[Work to complete]
Print only the lines below from the one with "User: How about I31K?" to the one with "User: And S101R, next door?", both included, exactly as they stand. Leave pictures out.
*** Provided records ***
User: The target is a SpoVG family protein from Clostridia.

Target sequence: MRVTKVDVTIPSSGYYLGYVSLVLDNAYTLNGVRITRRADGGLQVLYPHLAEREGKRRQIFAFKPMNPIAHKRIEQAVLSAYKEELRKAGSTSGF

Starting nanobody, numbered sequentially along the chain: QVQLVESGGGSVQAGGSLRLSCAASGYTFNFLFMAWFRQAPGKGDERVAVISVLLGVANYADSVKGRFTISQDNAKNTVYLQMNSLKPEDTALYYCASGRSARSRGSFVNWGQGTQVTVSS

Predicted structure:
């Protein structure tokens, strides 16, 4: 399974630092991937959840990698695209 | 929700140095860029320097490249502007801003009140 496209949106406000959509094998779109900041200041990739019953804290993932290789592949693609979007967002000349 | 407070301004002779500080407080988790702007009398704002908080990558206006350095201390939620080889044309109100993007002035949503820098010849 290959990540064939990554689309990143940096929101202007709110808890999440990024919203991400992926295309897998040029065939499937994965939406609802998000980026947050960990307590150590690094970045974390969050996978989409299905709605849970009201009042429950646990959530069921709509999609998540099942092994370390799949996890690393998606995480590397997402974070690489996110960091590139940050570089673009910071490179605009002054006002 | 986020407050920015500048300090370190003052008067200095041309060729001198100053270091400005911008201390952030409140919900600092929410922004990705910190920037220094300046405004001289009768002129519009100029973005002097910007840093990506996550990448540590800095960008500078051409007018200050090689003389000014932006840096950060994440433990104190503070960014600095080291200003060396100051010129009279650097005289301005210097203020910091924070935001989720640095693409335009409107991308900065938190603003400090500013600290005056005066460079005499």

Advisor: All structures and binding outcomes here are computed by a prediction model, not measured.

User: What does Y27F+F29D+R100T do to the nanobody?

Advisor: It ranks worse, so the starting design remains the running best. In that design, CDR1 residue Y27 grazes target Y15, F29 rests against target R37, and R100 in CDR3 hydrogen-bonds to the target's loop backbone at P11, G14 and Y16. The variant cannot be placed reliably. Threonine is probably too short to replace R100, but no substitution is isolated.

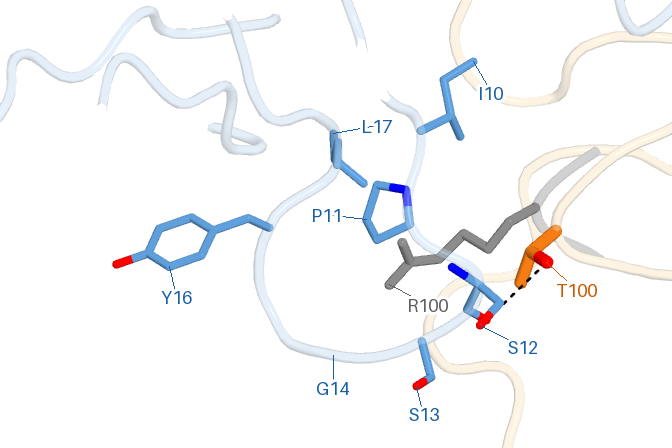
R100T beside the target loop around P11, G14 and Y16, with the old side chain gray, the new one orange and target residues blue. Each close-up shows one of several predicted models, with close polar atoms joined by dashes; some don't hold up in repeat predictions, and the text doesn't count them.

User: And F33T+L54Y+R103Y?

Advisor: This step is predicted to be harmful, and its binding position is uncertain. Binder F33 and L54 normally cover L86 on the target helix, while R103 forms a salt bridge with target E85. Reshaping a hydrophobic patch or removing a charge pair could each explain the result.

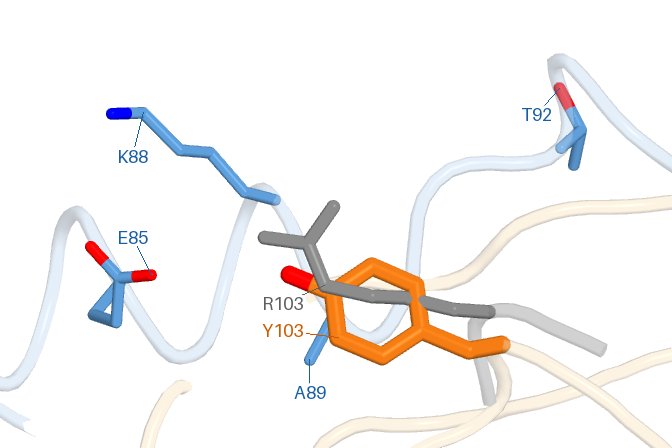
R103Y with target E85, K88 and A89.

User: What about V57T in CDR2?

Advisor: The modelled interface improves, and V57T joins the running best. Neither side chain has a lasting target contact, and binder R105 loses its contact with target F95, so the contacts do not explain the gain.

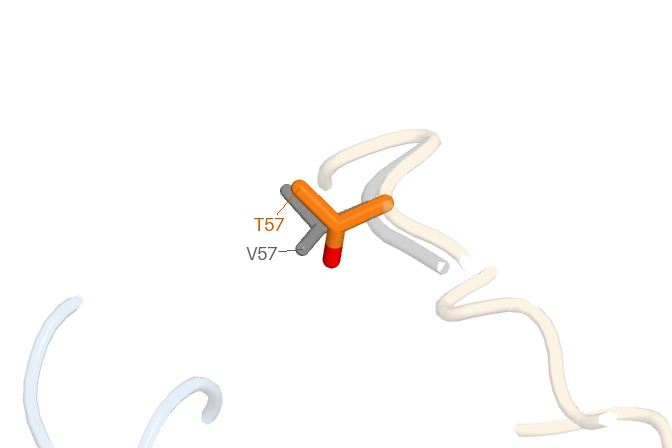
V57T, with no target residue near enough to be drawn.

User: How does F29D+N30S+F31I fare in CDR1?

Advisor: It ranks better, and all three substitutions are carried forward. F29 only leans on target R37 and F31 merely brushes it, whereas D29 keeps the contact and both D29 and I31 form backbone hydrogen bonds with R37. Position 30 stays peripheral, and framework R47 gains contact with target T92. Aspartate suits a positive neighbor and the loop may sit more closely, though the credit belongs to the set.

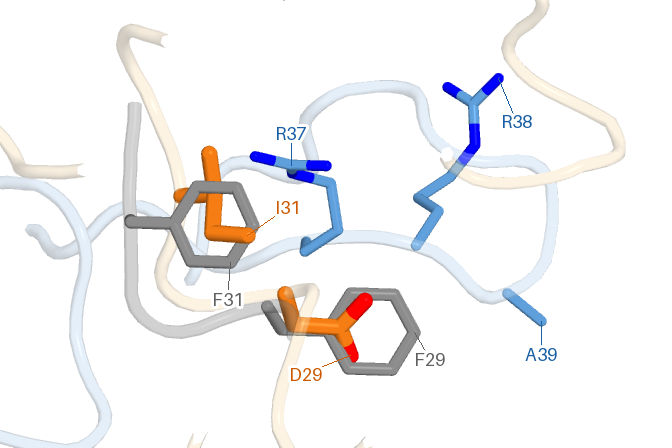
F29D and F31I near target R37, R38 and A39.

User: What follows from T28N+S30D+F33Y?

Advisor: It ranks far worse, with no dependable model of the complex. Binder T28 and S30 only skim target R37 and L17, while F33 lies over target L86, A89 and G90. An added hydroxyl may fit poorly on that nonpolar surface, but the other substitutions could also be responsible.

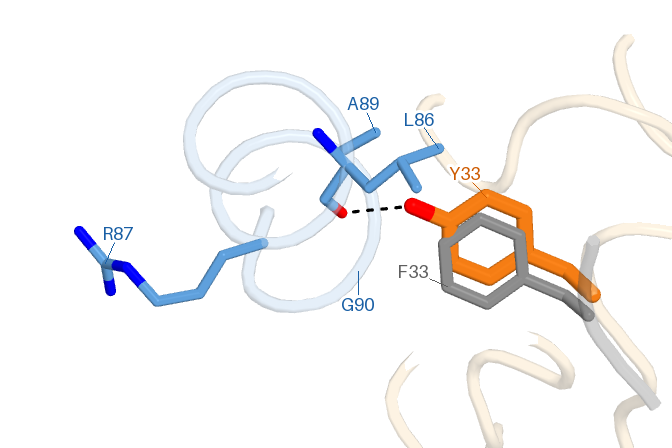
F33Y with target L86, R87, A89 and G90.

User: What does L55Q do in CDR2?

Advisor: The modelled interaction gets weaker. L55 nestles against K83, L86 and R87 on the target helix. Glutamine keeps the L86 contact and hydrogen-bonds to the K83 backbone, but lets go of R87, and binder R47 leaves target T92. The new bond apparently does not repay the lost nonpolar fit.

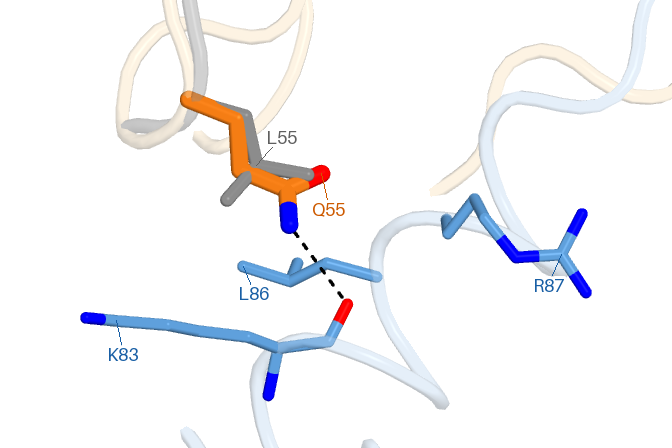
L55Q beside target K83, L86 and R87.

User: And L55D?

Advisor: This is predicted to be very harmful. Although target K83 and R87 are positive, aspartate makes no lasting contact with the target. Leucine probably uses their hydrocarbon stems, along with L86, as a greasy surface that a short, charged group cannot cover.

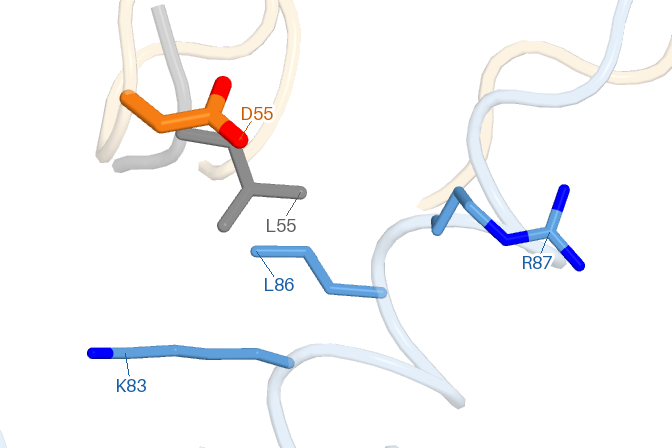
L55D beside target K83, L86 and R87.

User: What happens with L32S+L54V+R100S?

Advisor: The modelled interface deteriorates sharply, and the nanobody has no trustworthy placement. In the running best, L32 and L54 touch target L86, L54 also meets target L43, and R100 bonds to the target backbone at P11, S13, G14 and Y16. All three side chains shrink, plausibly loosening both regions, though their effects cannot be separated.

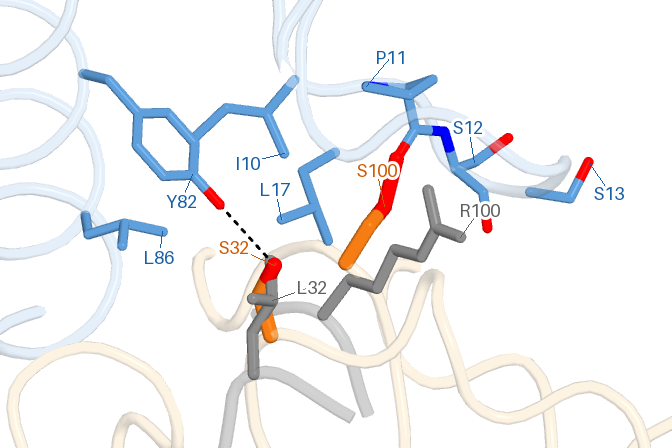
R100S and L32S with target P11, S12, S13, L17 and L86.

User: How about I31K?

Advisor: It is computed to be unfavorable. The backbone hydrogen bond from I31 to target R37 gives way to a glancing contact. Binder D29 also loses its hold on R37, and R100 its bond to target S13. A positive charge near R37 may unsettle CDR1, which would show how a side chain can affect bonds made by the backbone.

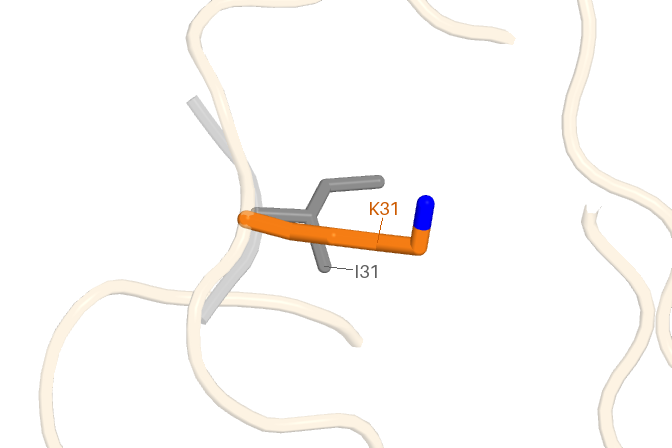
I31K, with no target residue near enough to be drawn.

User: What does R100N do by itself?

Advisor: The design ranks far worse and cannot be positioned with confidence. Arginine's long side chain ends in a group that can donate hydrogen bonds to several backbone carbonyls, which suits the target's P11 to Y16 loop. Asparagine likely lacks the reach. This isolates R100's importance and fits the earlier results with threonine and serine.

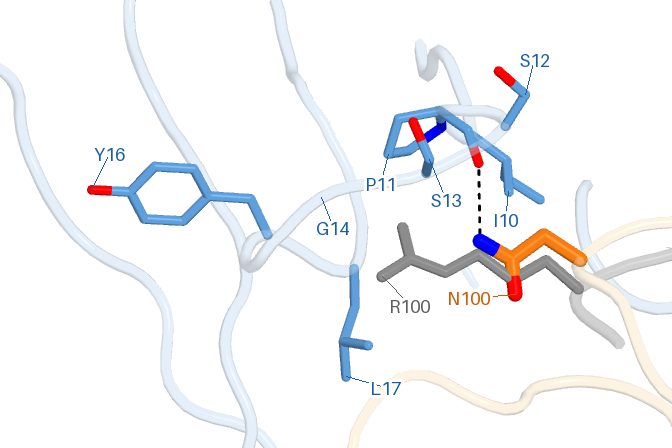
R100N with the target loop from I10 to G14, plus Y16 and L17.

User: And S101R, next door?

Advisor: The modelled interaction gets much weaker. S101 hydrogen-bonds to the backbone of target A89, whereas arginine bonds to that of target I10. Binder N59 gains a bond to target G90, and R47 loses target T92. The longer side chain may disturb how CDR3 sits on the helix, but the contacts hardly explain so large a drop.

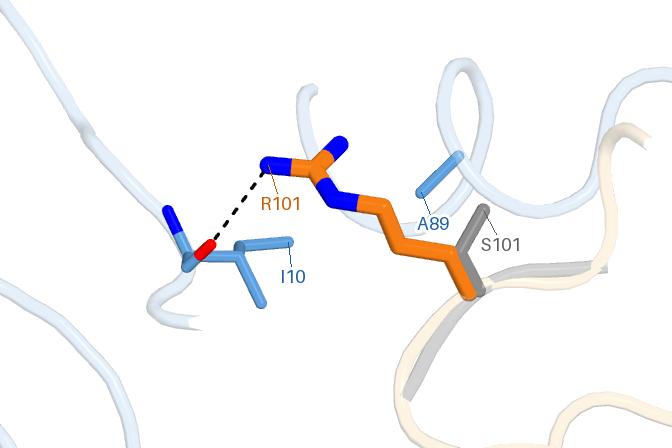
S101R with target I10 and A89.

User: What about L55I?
***
[Task response]
User: How about I31K?

Advisor: It is computed to be unfavorable. The backbone hydrogen bond from I31 to target R37 gives way to a glancing contact. Binder D29 also loses its hold on R37, and R100 its bond to target S13. A positive charge near R37 may unsettle CDR1, which would show how a side chain can affect bonds made by the backbone.

I31K, with no target residue near enough to be drawn.

User: What does R100N do by itself?

Advisor: The design ranks far worse and cannot be positioned with confidence. Arginine's long side chain ends in a group that can donate hydrogen bonds to several backbone carbonyls, which suits the target's P11 to Y16 loop. Asparagine likely lacks the reach. This isolates R100's importance and fits the earlier results with threonine and serine.

R100N with the target loop from I10 to G14, plus Y16 and L17.

User: And S101R, next door?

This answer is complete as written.